Unfortunately, IoT devices still have new weaknesses (Puri, 2016) such as vulnerable firmware, poor authentication, compromised OS tools, and insecure chipsets. Consequently, several security attacks have occurred. In October 2016, DDoS attacks brought down the Internet across the United States, fortunately for only a couple of hours (EMI, Yan, Yu, Gong, 2016). Despite some progress in software engineering resulting from the use of better programming models, improved development methods, and more effective testing tools, the software is still far from perfect (Chen et al., 2011). Therefore, one feasible means of protecting embedded devices is the continuous updating of the latest firmware (Hayden et al., 2012).

Moreover, how to deal with the scalability of massive IoT devices is another emerging issue. Assume a scenario in which a popular manufacturer of IoT devices sells more than ten thousands products per year; once a well-known weakness reveals itself, hundreds of thousands of IoT devices must update their own firmware. However, a typical website cannot serve more than five thousand people in the same time period, let alone handle hundreds of thousands of IoT devices. As a result, each manufacturer must incur substantial cost and spend substantial time maintaining updating servers to increase service availability.

Currently, a breakthrough technology called blockchain (Nakamoto, 2008) is receiving ever-increasing attention, with approximately $300 million invested in 2016 (Dinh, Liu, Zhang, Chen, Ooi, Wang, 2018, Gatteschi, Lamberti, Demartini, Pranteda, Santamaría, 2018). Bitcoin (Nakamoto, 2008) is the most well-known application of blockchain. A blockchain is a distributed database with strong security protection. Each node in a blockchain maintains a ledger shared with the other nodes. As long as a transaction (information) is recorded on a blockchain, security assurance can be exponentially improved over time. The essential characteristics include immutability, consensus, finality, and provenance. Since 2014, the Ethereum blockchain (Dannen, 2017) protocol has been equipped with a function of smart contracts to improve the programming ability of Bitcoin. A smart contract is a distributed and Turing-complete program. As a result, the outcome of a smart contract is solid and verified by each node, which can effectively enhance security and scalability.

In this paper, we propose a blockchain-based firmware updating platform with efficient batch verification to enhance security and scalability for IoT devices.
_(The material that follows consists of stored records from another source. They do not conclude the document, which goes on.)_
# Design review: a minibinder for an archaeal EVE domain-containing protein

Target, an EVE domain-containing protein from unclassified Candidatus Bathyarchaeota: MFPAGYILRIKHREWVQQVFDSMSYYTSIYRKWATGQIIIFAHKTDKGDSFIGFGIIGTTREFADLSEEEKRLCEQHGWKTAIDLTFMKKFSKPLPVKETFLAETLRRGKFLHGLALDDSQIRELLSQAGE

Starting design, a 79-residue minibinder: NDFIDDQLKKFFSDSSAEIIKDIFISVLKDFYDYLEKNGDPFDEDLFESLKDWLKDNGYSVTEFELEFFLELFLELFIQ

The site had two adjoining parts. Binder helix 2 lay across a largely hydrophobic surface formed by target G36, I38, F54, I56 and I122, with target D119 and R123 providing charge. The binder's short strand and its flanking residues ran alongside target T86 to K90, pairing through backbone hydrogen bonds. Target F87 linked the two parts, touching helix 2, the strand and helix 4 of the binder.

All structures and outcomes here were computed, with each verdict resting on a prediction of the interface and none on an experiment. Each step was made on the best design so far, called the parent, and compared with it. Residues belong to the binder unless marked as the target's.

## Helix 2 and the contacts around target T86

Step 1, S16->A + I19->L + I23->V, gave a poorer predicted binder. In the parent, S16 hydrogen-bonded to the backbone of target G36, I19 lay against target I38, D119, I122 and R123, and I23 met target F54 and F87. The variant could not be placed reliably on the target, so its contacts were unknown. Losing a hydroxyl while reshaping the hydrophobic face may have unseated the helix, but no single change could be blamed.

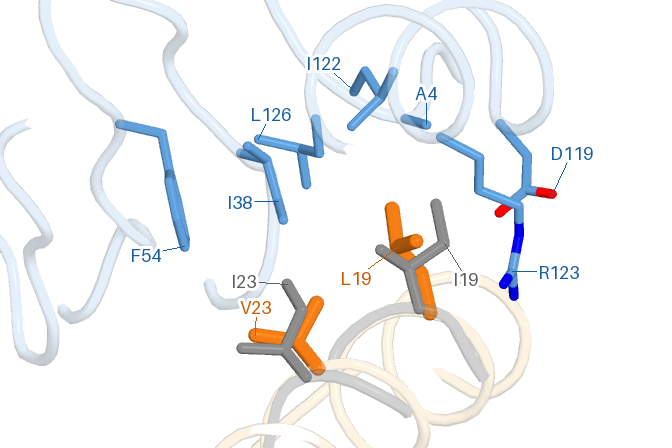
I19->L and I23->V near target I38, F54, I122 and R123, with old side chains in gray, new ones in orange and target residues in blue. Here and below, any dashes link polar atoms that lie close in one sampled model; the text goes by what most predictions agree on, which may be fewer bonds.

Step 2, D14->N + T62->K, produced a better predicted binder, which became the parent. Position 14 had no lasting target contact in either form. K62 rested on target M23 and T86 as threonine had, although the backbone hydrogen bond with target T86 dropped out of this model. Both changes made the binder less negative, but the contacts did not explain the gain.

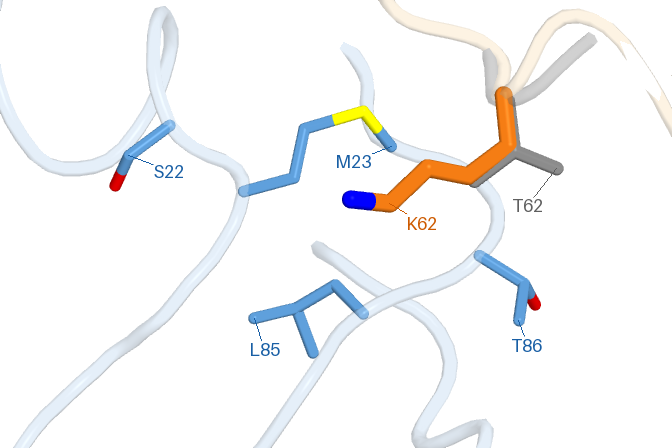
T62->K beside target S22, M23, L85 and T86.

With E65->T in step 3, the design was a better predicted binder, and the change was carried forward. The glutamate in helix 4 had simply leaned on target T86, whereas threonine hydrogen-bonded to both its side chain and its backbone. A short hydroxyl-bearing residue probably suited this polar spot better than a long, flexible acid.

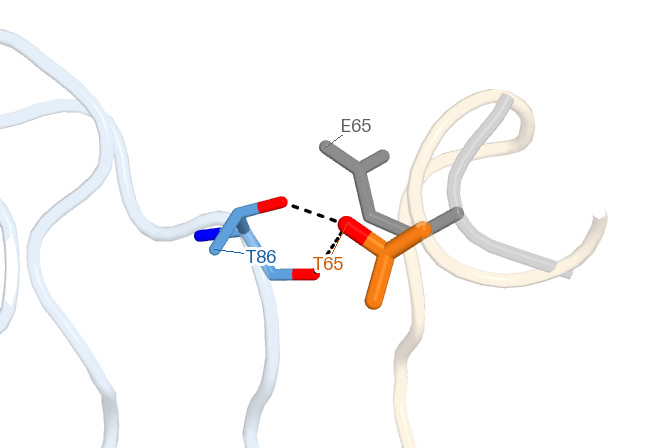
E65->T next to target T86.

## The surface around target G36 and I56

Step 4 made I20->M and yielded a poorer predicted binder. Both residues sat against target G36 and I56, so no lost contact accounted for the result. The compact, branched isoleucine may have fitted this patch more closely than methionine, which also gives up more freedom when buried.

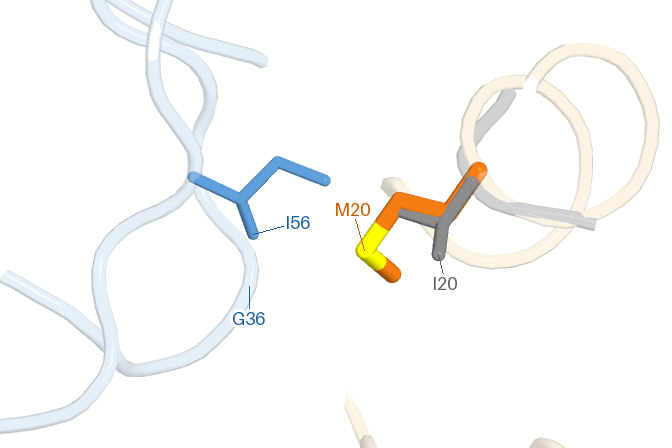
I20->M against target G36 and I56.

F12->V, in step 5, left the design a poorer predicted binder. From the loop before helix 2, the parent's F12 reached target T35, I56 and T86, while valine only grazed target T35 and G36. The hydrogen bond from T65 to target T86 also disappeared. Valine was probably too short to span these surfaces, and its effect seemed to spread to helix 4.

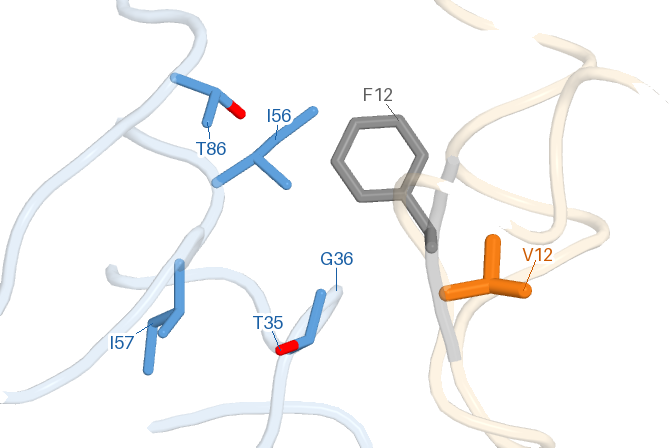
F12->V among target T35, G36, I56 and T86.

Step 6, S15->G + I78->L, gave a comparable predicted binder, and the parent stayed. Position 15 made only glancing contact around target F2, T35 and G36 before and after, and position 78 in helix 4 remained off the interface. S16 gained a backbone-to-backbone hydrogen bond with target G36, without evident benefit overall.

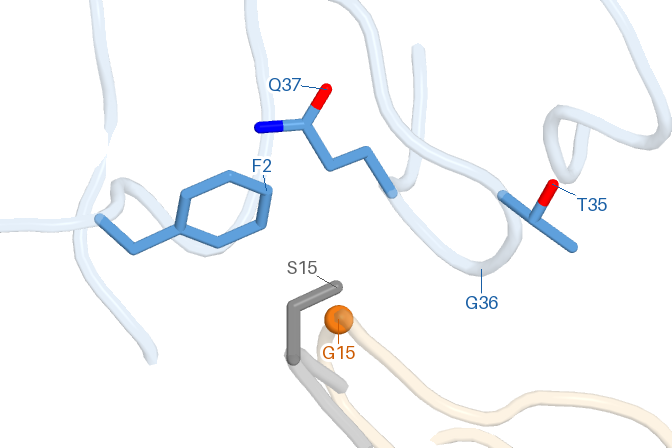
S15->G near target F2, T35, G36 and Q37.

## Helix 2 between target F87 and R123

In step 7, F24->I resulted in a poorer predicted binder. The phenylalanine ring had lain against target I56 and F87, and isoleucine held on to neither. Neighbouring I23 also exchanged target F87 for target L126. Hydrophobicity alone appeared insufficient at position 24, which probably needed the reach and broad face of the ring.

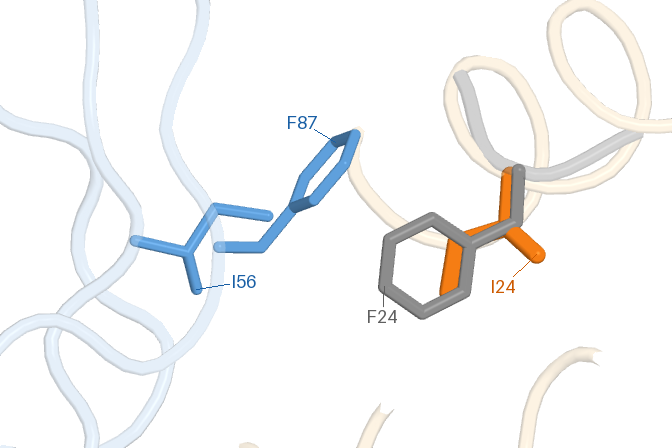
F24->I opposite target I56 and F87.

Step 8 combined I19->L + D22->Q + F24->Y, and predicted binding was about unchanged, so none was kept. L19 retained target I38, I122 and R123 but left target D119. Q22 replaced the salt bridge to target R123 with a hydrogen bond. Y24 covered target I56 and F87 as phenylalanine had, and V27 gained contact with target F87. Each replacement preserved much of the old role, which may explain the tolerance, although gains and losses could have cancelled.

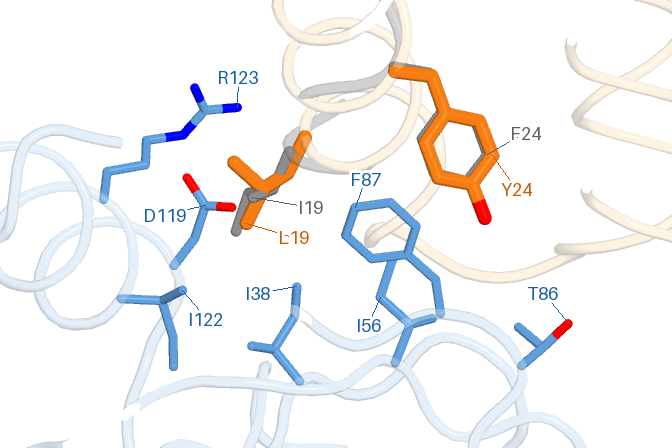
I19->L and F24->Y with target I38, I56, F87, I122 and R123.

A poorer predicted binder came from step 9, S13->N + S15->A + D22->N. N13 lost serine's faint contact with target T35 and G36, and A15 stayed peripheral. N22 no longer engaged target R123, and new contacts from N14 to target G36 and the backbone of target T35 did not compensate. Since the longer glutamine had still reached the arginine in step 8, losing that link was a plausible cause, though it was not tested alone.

First, a smart contract is used to perform the autonomous updating procedure, and to ensure that the download URL and checksum of the latest firmware file are malware proof. Next, we integrate the virus scanning website VirusTotal (Google, 2017) into our smart contract to check whether any malware is embedded in the latest firmware. To improve scalability, batch verification for signatures is proposed to facilitate must-do multiple signature verifications.¹

To summarize, the contributions of this paper include (1) ensuring firmware integrity, (2) detecting malicious code, (3) improving scalability, (4) reducing occurrences of. DDoS and advanced persistent threat (APT) motivation, and (5) shortening signature verification time.

The remainder of this paper is organized as follows. In Section 2, related work is surveyed. The security requirements and cryptographic preliminaries of our scheme are discussed in Section 3. The proposed blockchain-based firmware updating platform is described in Section 4. In Section 5, we describe the security analysis and performance evaluations. The platform prototype is implemented and set up to verify our mechanism in Section 6. We conclude the paper in Section 7.